Nuestros abuelos medievales pasaban el trago haciendo peregrinaciones o azotándose las espaldas, quemando yerbas y gritando al cielo; nuestros abuelos del Renacimiento, contándose hazañas eróticas en la sombra de las arboledas y a la vista de las fuentes. Nosotros tenemos los sacramentales de las clínicas y de las farmacias y acudimos al remedio del dinero. El dinero para la investigación del SIDA vencerá al SIDA, y el dinero empleado en la lucha contra la contaminación o en la inspección de alimentos eliminará la contaminación y los fraudes producidos por el dinero.

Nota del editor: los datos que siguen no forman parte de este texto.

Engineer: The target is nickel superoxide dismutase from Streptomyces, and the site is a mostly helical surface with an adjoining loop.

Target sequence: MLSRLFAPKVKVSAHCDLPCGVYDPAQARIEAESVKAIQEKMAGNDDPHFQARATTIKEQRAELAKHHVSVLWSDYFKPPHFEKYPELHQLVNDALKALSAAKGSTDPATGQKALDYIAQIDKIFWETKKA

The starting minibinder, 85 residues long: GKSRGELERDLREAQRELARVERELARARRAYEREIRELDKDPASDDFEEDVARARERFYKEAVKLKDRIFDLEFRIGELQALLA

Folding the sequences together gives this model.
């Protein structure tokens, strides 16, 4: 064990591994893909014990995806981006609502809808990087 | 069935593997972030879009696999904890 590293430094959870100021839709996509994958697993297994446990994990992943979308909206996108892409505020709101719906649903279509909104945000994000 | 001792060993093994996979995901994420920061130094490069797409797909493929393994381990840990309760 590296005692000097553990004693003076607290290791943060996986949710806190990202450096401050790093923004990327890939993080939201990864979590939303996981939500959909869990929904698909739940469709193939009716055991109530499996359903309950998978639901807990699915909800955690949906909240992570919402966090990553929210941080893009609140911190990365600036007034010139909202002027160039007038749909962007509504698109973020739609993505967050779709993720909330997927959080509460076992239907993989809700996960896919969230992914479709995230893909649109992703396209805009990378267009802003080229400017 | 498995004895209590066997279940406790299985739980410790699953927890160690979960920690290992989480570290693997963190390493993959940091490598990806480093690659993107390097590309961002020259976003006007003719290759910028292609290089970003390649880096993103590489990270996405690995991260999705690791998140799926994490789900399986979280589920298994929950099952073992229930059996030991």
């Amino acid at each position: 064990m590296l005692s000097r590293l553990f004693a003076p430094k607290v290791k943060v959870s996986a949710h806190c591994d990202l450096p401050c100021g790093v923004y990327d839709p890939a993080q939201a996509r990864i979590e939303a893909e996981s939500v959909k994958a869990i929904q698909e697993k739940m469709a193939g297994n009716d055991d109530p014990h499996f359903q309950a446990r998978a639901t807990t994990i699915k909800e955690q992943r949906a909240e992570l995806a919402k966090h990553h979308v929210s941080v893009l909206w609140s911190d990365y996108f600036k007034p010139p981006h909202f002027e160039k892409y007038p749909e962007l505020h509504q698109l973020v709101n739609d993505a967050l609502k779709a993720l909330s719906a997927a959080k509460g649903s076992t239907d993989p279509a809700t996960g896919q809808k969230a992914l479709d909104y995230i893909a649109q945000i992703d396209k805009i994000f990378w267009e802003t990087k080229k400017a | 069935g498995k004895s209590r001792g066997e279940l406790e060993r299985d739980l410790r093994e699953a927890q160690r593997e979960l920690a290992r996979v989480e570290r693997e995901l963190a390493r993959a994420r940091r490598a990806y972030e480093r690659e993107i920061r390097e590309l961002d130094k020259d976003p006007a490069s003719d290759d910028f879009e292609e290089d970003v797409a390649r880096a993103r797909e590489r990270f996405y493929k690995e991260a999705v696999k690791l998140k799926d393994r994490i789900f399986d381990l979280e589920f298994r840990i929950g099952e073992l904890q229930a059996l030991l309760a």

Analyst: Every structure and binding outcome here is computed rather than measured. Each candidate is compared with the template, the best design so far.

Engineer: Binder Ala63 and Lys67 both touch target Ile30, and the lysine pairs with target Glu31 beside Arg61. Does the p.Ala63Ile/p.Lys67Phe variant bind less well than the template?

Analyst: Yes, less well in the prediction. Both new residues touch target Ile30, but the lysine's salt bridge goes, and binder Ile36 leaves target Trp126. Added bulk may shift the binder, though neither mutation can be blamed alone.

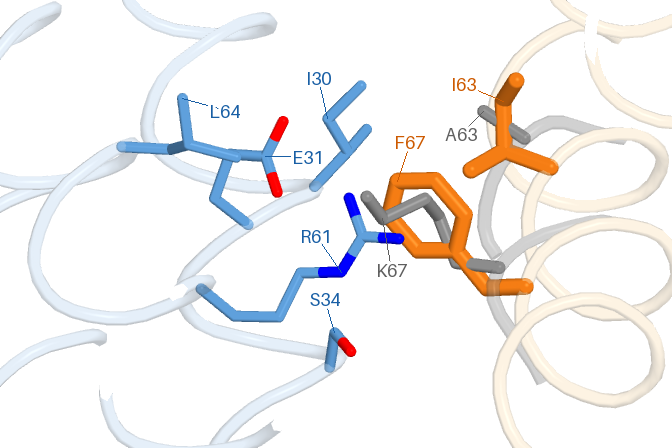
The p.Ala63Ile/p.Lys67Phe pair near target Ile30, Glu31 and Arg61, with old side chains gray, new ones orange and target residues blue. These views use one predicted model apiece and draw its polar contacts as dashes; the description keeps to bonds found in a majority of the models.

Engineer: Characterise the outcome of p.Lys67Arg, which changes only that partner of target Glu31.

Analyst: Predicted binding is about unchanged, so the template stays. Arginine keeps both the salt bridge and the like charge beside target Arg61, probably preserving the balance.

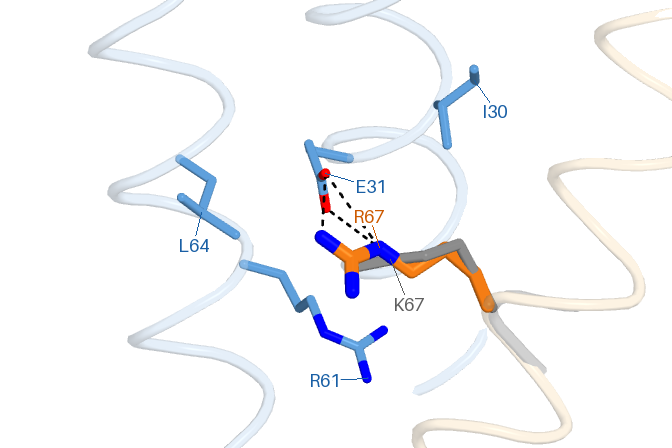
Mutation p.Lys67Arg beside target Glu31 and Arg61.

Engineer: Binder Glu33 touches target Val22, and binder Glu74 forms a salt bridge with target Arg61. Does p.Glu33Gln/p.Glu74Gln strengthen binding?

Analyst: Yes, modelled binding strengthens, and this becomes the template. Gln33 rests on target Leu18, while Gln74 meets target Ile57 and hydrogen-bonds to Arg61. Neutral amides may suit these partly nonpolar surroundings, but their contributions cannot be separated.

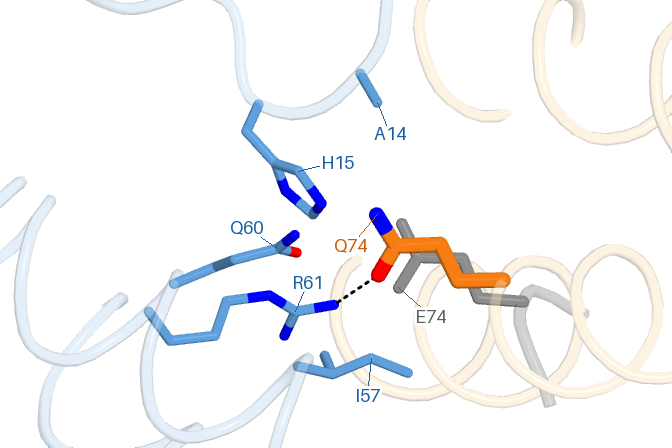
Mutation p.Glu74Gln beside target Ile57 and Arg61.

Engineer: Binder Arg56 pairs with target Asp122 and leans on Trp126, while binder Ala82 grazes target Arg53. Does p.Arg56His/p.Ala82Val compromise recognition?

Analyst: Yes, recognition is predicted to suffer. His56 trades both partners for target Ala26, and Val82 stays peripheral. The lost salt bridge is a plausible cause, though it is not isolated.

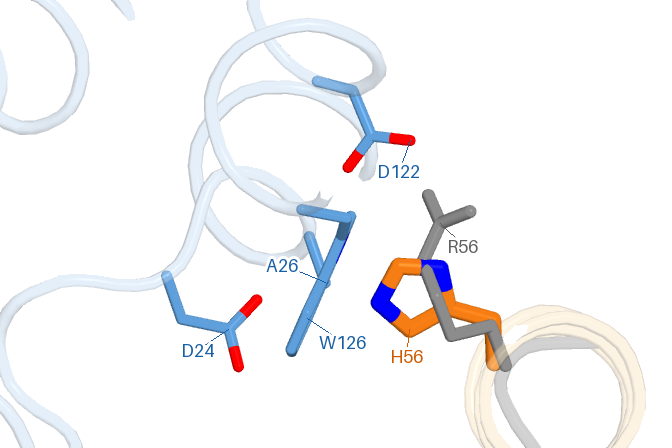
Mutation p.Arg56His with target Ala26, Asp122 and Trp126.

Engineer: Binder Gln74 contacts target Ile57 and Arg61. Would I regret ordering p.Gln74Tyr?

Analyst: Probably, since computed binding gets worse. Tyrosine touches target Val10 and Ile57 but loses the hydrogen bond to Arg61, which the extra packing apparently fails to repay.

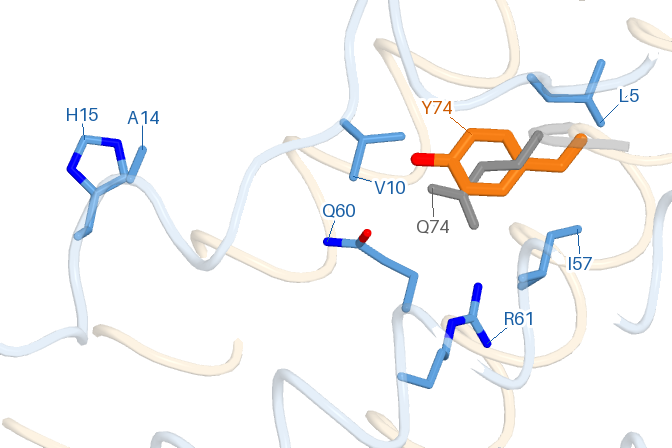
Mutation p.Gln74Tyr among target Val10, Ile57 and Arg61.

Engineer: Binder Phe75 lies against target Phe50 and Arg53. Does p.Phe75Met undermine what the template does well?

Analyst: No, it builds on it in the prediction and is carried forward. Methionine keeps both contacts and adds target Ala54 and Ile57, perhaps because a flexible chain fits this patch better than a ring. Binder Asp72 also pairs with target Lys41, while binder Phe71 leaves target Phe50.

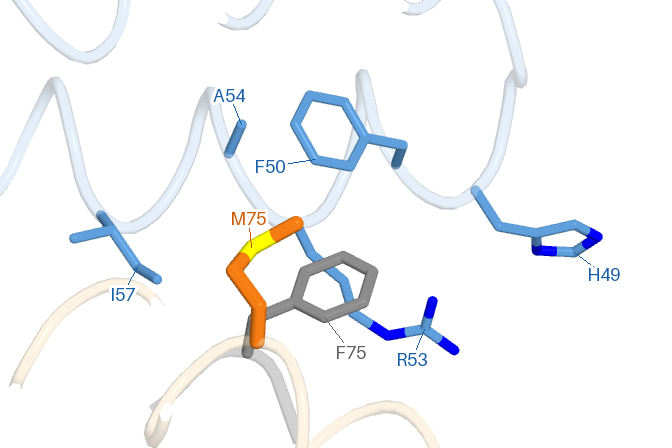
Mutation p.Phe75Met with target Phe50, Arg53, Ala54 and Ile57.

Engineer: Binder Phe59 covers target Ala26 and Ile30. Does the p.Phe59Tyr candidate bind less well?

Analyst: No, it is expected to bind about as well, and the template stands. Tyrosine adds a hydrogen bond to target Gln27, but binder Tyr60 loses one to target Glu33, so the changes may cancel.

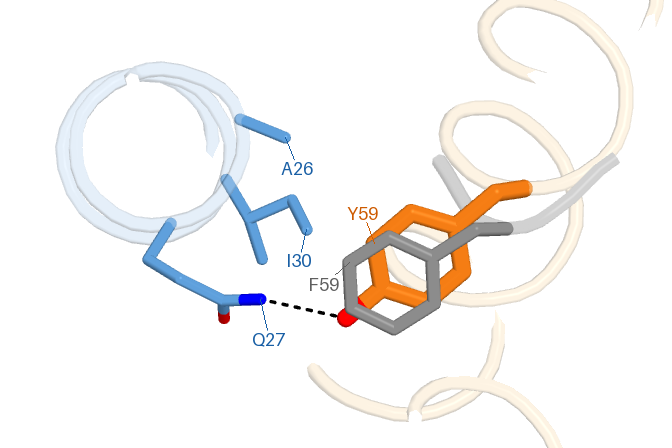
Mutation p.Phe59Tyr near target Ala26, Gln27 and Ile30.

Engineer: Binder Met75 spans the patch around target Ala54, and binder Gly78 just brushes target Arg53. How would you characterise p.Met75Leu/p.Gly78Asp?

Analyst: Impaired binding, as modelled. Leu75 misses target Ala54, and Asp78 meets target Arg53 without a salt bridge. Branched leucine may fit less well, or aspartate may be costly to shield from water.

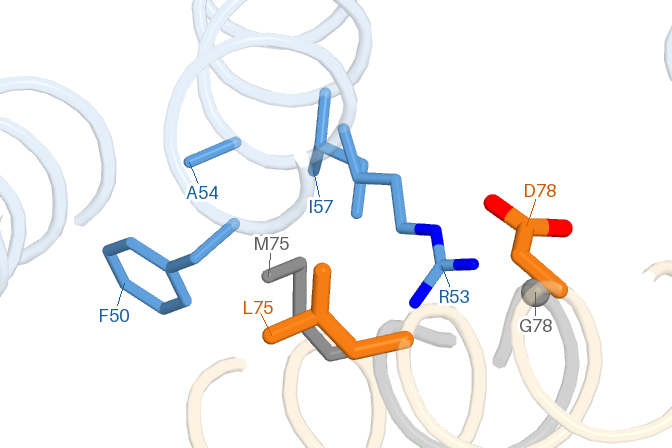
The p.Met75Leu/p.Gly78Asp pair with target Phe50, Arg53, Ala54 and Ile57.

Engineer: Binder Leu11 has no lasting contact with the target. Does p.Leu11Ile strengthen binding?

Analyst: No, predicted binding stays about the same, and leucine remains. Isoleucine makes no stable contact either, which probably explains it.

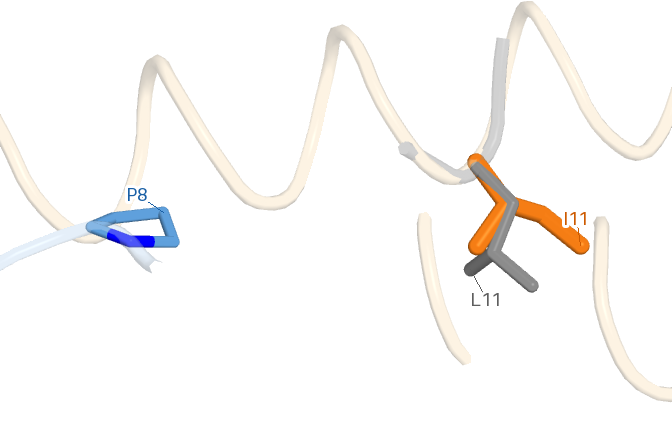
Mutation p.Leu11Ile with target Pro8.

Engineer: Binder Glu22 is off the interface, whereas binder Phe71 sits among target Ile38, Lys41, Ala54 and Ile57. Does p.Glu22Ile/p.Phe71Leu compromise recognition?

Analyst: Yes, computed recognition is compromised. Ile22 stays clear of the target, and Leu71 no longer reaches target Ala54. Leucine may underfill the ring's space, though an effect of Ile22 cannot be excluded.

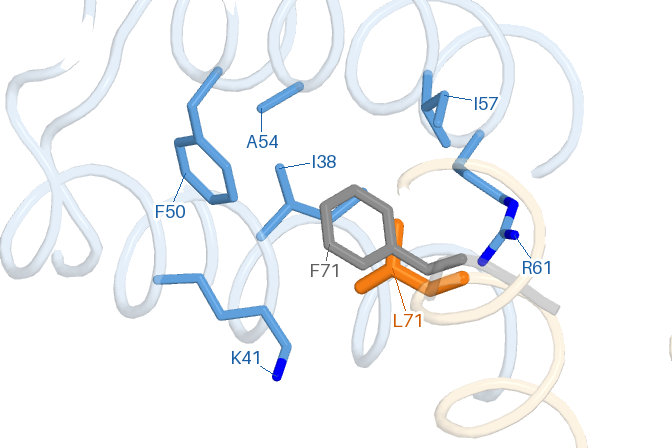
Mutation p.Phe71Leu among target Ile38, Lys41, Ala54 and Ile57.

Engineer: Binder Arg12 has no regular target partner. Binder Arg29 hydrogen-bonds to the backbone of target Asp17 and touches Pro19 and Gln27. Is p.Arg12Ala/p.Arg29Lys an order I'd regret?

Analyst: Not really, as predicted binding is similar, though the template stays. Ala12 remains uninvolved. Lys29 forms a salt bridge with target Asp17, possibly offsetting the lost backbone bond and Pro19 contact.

Exactamente como el dinero utilizado en producir armas servirá para hacer inservibles ,otras armas producidas por el dinero, aunque para ello haya que implicar a Sirio y las otras relucientes estrellas o a galaxias enteras. Todos debemos estar tranquilos.

El miedo a la muerte y a los otros terrores ha ofrecido en el pasado terroríficos rostros y escenas abominables. Nuestros miedos pueden, ahora, presentarse estéticamente adecentados gracias al dinero. Para evitar horribles traumatismos dé tiempos más primitivos y tercermundistas, como se dice. ¿Podríamos pedir otra cosa?